Por Sandra Luz Tello Velázquez
El expresidente Andrés Manuel López Obrador ha vuelto a desatar la polémica desde un escenario público distinto al de sus antiguas funciones como mandatario de este país. La discusión surge debido a las páginas de su nuevo libro: “Grandeza”. La obra propone reescribir la narrativa histórica nacional, erigiendo el México precolombino como una potencia cultural inmaculada.
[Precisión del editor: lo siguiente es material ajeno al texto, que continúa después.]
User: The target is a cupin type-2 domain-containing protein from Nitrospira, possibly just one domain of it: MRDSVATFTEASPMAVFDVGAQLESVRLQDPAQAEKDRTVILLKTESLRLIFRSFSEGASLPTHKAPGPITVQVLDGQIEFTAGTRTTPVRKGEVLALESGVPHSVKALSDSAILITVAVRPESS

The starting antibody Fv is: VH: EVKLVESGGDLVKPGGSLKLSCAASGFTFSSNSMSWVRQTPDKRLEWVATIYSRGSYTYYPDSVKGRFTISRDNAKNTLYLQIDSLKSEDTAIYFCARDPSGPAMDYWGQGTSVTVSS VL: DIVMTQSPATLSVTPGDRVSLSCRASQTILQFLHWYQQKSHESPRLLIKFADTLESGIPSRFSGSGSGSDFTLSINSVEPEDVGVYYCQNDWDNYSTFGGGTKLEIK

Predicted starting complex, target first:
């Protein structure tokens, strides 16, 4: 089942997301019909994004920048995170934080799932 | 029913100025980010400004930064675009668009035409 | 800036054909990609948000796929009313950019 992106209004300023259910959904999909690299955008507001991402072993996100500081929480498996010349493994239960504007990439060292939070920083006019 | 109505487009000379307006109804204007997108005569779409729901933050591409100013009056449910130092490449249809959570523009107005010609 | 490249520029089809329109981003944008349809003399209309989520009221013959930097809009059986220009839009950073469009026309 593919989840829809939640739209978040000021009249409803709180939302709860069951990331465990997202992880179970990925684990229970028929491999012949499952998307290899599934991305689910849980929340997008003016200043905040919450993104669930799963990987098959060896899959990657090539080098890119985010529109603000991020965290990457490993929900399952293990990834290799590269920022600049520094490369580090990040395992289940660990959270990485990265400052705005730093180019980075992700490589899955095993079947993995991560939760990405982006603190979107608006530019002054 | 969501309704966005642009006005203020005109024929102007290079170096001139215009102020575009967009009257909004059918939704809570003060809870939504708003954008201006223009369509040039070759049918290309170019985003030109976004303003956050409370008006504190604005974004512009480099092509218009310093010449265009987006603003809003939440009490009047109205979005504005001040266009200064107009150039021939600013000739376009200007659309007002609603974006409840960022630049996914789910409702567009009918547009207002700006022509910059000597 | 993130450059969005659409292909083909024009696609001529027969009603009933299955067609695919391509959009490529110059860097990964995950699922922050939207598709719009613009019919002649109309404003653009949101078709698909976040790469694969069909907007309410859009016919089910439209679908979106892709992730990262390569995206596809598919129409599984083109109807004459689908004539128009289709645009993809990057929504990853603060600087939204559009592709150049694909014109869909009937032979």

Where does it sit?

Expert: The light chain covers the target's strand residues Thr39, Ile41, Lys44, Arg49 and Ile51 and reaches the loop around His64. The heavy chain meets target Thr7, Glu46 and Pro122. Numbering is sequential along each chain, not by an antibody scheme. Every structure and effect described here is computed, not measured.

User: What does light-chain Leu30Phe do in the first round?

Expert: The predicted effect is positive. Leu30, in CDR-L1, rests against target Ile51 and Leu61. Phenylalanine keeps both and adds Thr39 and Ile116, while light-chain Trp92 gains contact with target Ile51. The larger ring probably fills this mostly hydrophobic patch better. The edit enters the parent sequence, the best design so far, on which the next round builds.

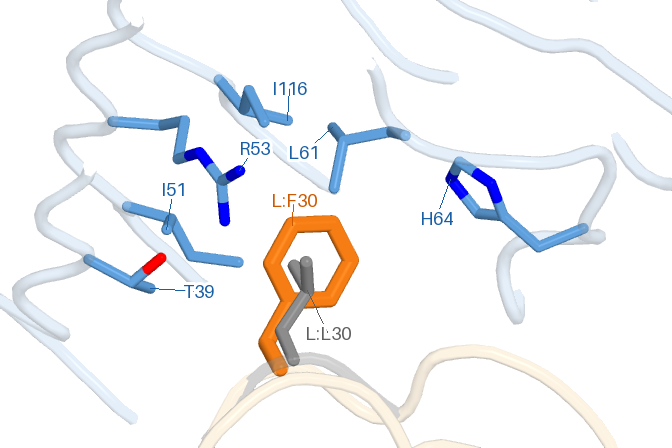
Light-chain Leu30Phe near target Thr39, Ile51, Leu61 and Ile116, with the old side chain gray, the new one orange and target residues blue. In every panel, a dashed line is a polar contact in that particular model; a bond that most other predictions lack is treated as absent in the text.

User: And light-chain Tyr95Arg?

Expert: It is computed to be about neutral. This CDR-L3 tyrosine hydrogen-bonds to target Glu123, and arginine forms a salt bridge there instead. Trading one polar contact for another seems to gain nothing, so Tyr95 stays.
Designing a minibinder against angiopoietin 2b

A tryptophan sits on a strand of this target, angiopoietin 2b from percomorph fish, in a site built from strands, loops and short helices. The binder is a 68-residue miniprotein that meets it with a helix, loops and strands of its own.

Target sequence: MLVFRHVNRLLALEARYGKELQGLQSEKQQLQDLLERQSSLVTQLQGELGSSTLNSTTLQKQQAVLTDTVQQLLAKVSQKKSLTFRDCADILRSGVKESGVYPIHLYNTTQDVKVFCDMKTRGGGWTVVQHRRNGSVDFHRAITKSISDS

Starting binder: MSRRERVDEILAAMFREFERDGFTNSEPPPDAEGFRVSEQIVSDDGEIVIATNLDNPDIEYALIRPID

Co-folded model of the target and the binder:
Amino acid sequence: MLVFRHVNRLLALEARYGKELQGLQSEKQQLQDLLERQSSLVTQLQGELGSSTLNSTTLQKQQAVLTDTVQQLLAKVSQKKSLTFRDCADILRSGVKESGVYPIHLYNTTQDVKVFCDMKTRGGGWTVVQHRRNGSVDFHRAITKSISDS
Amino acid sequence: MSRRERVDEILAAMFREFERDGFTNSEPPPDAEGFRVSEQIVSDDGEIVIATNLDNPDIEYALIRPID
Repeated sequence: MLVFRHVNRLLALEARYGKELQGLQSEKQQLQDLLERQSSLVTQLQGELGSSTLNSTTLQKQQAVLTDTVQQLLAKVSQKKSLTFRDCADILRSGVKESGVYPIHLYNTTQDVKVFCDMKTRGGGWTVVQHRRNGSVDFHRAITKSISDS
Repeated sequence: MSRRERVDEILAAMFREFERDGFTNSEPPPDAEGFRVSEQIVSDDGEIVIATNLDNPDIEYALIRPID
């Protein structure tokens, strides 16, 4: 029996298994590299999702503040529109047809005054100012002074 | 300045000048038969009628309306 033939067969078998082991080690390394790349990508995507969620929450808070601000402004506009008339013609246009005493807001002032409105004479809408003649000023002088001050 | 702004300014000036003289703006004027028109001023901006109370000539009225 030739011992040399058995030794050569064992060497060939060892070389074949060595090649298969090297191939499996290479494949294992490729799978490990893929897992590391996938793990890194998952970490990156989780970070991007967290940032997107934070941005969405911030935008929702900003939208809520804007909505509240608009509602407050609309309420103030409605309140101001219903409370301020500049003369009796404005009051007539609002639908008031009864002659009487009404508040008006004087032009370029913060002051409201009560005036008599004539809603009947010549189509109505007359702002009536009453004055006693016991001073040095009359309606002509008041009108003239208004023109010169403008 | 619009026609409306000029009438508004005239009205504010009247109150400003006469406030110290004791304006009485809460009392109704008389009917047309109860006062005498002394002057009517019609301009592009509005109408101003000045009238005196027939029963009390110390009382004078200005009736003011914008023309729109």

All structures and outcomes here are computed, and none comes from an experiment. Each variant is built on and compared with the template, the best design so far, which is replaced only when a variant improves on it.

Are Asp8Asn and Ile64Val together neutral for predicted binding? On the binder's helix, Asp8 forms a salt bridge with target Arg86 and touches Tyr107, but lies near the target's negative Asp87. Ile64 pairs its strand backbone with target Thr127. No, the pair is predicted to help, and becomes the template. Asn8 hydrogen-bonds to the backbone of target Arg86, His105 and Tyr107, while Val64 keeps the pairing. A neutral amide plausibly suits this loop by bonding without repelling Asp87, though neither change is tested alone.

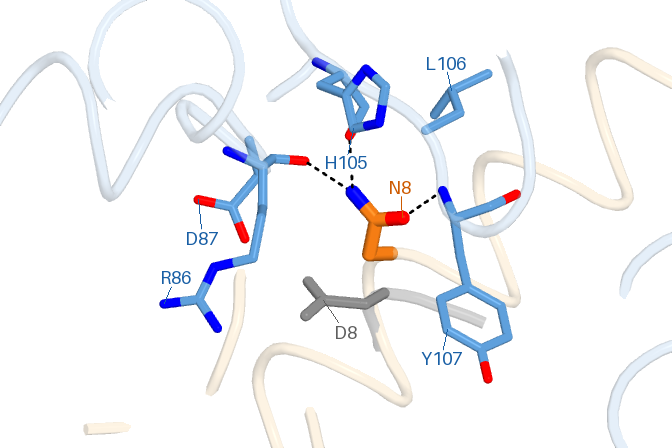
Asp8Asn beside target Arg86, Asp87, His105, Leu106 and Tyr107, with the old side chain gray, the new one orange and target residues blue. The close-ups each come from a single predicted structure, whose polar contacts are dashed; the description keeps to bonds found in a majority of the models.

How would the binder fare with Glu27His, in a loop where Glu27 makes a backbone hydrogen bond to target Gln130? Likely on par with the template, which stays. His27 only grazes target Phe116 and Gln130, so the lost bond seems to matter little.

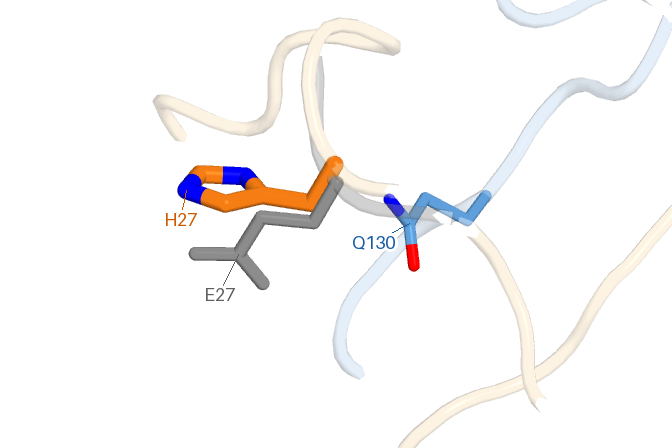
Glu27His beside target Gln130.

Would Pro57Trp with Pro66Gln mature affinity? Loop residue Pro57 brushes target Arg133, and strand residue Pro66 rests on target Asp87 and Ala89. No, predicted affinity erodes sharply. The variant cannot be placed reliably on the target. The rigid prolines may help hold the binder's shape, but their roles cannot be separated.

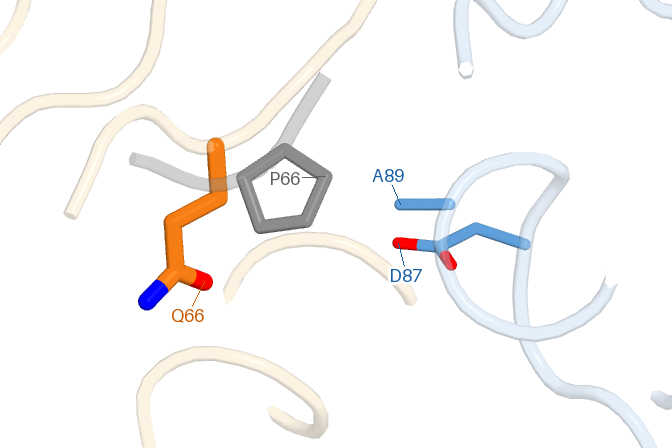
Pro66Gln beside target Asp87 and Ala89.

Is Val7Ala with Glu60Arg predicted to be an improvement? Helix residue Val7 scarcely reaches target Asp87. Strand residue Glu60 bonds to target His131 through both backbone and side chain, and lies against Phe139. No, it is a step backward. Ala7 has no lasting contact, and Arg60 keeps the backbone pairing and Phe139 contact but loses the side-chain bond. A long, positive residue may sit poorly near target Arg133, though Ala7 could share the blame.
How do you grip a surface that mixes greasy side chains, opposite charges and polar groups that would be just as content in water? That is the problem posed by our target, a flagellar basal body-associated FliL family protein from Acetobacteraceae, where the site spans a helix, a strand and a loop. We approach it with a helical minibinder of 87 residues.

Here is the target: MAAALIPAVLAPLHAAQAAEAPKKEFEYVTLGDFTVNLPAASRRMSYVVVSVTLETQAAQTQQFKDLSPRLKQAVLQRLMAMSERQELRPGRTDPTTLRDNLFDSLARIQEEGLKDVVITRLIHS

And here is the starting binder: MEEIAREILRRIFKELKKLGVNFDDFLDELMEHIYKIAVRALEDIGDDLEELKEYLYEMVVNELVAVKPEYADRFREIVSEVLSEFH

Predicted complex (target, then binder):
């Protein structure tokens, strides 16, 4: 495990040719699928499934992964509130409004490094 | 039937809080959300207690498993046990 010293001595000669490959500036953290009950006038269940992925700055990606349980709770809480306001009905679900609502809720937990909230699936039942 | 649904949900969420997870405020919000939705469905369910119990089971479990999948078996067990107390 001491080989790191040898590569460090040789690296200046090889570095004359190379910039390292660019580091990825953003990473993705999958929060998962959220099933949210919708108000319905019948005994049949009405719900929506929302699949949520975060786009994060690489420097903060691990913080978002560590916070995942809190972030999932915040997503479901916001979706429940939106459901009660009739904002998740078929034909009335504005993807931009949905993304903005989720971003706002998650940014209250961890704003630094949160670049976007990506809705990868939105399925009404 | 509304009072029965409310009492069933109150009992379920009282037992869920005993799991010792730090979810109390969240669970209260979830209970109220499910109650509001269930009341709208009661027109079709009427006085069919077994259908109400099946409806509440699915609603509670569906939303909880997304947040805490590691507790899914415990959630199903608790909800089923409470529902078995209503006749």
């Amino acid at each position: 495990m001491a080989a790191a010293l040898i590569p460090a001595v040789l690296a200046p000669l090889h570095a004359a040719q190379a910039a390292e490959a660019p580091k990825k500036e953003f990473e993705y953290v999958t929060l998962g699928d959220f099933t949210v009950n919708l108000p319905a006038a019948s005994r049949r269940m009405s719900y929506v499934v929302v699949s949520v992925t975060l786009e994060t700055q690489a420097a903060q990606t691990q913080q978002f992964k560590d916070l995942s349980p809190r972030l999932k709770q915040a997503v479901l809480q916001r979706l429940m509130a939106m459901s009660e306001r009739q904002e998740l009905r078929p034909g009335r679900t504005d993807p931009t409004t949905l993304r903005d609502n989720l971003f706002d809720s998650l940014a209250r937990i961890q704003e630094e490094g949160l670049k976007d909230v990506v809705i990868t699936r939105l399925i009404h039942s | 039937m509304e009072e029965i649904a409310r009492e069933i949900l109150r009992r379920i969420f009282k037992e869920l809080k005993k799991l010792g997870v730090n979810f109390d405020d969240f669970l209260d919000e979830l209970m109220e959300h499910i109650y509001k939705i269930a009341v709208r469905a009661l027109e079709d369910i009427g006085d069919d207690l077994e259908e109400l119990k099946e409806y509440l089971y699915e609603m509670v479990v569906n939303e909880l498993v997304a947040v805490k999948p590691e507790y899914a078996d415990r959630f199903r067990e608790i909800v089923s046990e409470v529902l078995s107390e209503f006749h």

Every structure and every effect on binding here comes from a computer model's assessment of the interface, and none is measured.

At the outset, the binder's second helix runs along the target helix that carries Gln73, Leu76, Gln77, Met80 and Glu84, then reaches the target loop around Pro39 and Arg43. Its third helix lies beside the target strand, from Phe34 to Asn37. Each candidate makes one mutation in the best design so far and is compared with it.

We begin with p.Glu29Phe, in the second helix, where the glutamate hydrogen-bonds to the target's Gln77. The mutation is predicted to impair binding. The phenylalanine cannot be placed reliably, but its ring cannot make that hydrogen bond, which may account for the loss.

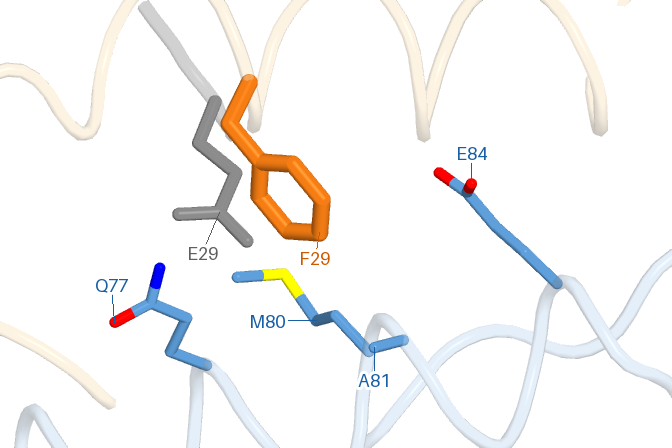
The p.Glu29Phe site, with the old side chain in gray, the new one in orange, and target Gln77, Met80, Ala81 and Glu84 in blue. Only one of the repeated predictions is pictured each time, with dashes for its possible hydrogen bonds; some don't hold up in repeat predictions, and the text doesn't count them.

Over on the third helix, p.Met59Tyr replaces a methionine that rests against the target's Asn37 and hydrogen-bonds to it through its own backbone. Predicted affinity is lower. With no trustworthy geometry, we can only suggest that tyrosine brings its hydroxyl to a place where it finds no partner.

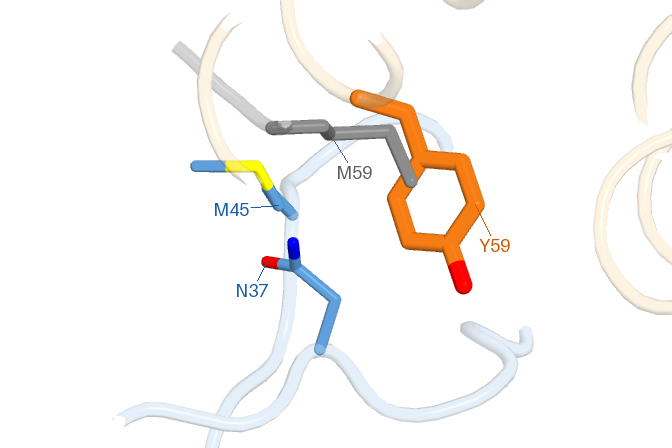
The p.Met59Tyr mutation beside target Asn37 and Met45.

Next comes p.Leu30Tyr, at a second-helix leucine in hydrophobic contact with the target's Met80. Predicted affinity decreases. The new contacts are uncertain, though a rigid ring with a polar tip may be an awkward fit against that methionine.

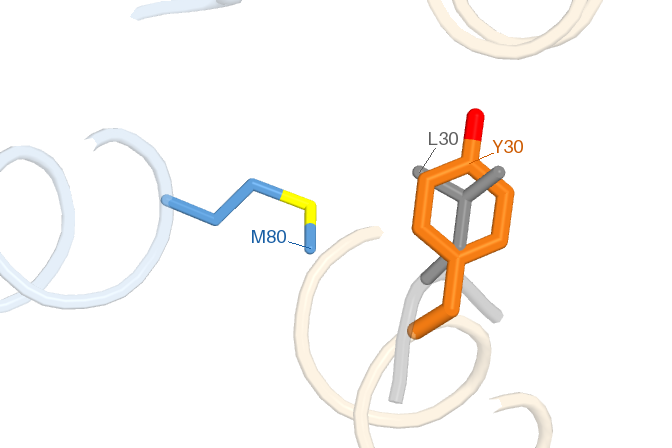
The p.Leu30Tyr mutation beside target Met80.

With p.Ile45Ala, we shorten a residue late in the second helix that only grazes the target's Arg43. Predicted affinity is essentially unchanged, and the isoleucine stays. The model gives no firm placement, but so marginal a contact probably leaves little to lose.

El autor pretende desmantelar “la historia inventada y tendenciosa de los europeos”, quienes, desde la visión del autor, discurrieron sobre los sacrificios humanos para justificar la opresión a la que sometieron a los pobladores de Mesoamérica.
La premisa de López Obrador aparece como un ejercicio de rescate de la identidad profunda de México, barnizado con la reivindicación cultural, pero en realidad se esconde una estrategia política más vieja y preocupante: utilizar la historia como un arma de polarización, a través de la santificación del pueblo raso.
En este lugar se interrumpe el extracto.